As winter tightens its grip, the familiar chorus of coughs and sniffles has returned. With the festive season upon us, many across the UK are searching for ways to stay healthy for Christmas celebrations, often looking for solutions close to home.

Fresh data from Benenden Health shows a dramatic surge in online searches for cold remedies. Queries for "how to get rid of a cold" have skyrocketed by 236% in the last three months. Similarly, searches for "what to eat when you have a cold" have jumped by 233%, highlighting a growing public interest in using nutrition to combat seasonal illness.

How Your Diet Influences Recovery

Dr Cheryl Lythgoe, society matron at Benenden Health, has identified six foods that can significantly aid recovery from colds and flu. She emphasises the direct link between diet and immune function.

"Your diet has a direct impact on how well your immune system functions," Dr Lythgoe explained. "When you're feeling unwell, nourishing your body with balanced, wholesome foods can help it respond better to illness and recover more effectively.
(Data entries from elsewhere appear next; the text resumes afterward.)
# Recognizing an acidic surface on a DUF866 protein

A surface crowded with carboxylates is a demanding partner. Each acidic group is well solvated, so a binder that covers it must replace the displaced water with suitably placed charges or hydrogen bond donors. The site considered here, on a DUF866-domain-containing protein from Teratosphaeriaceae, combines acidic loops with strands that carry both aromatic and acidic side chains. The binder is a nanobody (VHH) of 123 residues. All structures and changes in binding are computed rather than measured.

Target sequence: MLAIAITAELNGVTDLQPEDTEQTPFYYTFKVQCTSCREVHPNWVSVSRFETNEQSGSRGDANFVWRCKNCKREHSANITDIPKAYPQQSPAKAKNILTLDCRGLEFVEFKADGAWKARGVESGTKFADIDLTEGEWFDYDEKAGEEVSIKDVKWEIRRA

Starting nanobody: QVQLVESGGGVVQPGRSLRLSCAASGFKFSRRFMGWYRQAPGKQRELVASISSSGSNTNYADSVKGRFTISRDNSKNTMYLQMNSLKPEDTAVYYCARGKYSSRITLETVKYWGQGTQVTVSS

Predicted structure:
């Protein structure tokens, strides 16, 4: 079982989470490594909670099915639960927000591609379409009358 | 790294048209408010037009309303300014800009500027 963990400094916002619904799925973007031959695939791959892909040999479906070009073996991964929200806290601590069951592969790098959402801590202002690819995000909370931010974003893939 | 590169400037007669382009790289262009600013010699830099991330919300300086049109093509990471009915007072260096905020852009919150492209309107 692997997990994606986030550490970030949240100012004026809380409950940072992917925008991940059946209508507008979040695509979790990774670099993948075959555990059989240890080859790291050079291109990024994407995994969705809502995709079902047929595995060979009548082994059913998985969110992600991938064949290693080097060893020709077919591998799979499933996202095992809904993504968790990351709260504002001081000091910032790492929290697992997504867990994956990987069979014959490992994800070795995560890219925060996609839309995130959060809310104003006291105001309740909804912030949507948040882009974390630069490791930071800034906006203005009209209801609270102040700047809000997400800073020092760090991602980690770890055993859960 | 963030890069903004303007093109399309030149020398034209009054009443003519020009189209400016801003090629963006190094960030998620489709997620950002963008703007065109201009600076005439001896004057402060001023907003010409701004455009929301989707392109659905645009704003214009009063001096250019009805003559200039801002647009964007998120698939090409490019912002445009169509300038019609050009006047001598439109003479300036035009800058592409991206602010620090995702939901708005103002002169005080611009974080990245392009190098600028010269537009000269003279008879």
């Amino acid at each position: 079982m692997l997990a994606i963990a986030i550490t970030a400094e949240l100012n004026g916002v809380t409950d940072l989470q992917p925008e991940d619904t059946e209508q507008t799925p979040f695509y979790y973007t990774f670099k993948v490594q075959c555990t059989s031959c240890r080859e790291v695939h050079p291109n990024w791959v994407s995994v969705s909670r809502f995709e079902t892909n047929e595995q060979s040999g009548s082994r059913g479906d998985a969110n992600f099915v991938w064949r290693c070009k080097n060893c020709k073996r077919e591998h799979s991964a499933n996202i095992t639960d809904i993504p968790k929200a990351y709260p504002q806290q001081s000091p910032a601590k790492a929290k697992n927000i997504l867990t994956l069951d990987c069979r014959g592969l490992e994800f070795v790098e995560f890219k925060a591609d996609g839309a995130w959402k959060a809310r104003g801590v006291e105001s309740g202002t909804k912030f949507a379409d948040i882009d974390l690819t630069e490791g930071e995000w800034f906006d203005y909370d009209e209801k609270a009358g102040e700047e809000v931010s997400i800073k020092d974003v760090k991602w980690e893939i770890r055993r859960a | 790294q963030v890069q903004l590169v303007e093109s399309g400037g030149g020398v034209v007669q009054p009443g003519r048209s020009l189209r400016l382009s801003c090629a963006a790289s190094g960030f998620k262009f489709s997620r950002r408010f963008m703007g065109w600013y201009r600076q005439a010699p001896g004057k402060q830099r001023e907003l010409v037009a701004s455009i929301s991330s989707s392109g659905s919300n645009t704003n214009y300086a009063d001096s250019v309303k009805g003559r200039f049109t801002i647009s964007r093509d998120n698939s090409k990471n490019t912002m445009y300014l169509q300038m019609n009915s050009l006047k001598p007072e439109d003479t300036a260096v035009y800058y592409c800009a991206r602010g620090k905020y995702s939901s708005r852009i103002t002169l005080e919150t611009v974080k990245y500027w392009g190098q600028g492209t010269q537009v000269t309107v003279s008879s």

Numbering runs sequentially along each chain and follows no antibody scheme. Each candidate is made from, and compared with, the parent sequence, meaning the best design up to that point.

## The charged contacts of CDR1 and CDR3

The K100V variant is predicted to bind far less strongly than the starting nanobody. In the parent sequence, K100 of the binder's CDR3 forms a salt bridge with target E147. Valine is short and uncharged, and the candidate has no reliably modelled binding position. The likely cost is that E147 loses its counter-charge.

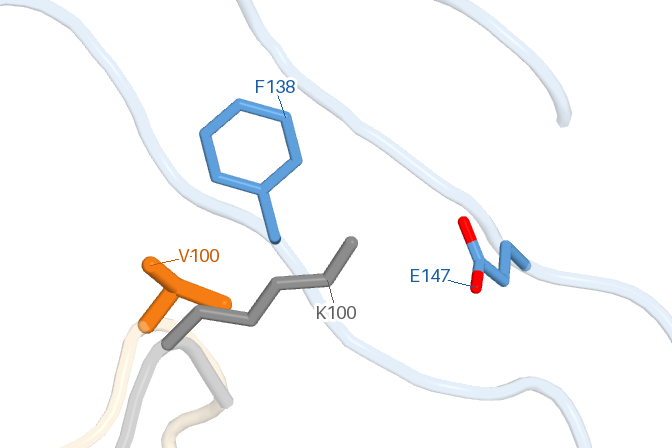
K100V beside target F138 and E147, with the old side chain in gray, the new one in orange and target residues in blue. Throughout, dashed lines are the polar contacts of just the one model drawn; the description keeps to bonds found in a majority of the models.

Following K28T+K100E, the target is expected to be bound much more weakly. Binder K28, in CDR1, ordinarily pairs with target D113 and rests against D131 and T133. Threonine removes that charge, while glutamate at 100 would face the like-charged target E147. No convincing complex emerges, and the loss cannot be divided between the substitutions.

A healthy diet won’t necessarily stop you from getting sick, but it can support your body in managing symptoms and getting back to full strength quickly."

The Six Key Foods for Cold and Flu Season

1. Ginger
This kitchen staple is prized for its anti-inflammatory and antioxidant properties. It can help soothe nausea, ease a sore throat, and relieve congestion. Try adding fresh ginger to hot tea, homemade soups, or smoothies.

2. Soup or Broth
A time-honoured remedy, homemade vegetable soup provides essential electrolytes for hydration and a wealth of vitamins and minerals from ingredients like carrots, onions, and garlic. A touch of chilli can help clear blocked sinuses, while adding chicken offers an extra protein boost for recovery.
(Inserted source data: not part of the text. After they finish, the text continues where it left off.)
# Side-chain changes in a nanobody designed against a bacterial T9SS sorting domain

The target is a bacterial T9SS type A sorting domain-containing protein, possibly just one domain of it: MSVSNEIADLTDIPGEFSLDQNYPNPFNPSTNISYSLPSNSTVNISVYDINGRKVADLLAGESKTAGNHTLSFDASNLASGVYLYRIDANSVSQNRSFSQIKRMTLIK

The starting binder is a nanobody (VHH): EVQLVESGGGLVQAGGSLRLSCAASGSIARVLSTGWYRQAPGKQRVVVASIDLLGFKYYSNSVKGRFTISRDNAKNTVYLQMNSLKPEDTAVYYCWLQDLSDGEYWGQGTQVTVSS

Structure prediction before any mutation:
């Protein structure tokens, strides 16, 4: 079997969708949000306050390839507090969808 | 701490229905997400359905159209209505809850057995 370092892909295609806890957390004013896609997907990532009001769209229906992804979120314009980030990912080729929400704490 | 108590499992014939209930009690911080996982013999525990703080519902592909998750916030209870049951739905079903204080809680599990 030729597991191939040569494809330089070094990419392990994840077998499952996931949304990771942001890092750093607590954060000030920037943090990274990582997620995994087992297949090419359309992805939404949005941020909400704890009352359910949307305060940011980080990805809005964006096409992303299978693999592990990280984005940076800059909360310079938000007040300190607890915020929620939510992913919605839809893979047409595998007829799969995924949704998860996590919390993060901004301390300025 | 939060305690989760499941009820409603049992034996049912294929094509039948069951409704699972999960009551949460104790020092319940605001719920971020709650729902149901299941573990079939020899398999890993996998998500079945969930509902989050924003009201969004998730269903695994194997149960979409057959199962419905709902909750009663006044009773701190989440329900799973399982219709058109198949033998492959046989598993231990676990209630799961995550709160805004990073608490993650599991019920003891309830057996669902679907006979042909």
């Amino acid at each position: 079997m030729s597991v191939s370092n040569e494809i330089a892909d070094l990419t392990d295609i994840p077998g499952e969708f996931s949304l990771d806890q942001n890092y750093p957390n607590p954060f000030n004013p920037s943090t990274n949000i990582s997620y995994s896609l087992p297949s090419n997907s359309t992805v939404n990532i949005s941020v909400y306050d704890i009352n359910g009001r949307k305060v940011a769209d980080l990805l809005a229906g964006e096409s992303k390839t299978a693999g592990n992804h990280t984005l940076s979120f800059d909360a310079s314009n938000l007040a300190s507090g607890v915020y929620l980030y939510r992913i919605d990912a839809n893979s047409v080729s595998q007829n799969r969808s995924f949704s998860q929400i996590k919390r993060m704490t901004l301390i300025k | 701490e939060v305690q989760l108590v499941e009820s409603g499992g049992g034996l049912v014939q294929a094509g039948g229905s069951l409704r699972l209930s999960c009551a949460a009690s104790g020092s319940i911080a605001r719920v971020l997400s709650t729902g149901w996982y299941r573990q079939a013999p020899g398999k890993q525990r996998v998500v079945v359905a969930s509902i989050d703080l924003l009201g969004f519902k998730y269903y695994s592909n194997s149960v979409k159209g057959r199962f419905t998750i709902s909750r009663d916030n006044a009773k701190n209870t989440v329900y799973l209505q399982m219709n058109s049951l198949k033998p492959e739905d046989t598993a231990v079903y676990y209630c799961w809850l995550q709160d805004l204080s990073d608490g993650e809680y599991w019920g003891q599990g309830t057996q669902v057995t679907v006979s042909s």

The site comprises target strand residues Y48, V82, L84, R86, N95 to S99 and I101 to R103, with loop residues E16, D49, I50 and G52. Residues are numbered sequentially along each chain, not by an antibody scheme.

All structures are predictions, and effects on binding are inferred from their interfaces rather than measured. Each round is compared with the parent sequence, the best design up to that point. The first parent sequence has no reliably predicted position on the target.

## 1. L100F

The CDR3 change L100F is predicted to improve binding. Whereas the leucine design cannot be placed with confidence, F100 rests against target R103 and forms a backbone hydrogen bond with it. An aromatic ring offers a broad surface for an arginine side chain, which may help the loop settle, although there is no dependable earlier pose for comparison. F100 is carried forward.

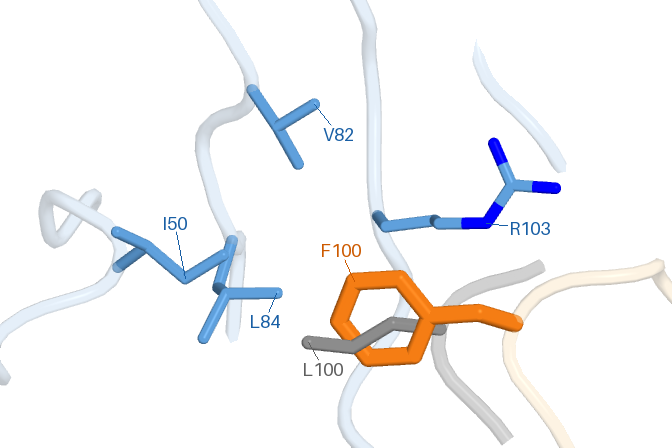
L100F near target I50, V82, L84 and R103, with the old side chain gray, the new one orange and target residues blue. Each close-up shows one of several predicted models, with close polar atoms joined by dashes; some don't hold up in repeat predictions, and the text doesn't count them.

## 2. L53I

3. Oranges and Citrus Fruits
Fruits rich in Vitamin C, such as oranges and grapefruits, deliver protective antioxidants. These can help shield cells from damage during illness. The Vitamin C in oranges may also help shorten the duration and lessen the severity of cold symptoms.

4. Greek Yoghurt
Packed with probiotics, Greek yoghurt supports gut health, which is a crucial component of a strong immune system. Its high protein content also aids the body's natural repair processes.

5. Omega-3 Fatty Acids
Foods like Brussels sprouts, spinach, walnuts, flaxseed, and salmon are excellent sources of Omega-3s. These healthy fats can help reduce inflammation in the body and combat the fatigue and brain fog commonly associated with colds.

The Importance of Hydration

6. Herbal Tea
Staying hydrated is vital for a speedy recovery, and certain herbal teas offer added benefits. Chamomile tea contains apigenin, which can promote relaxation and improve sleep quality. Peppermint tea, with its menthol content, acts as a natural decongestant. Meanwhile, drinking several cups of green tea daily can soothe a sore throat, ease congestion, and deliver a boost of immune-supporting antioxidants.

This nutritional guidance, released in early December 2025, provides a practical and accessible approach to managing winter illness. By incorporating these foods, individuals can better support their body's natural defences during the challenging cold and flu season.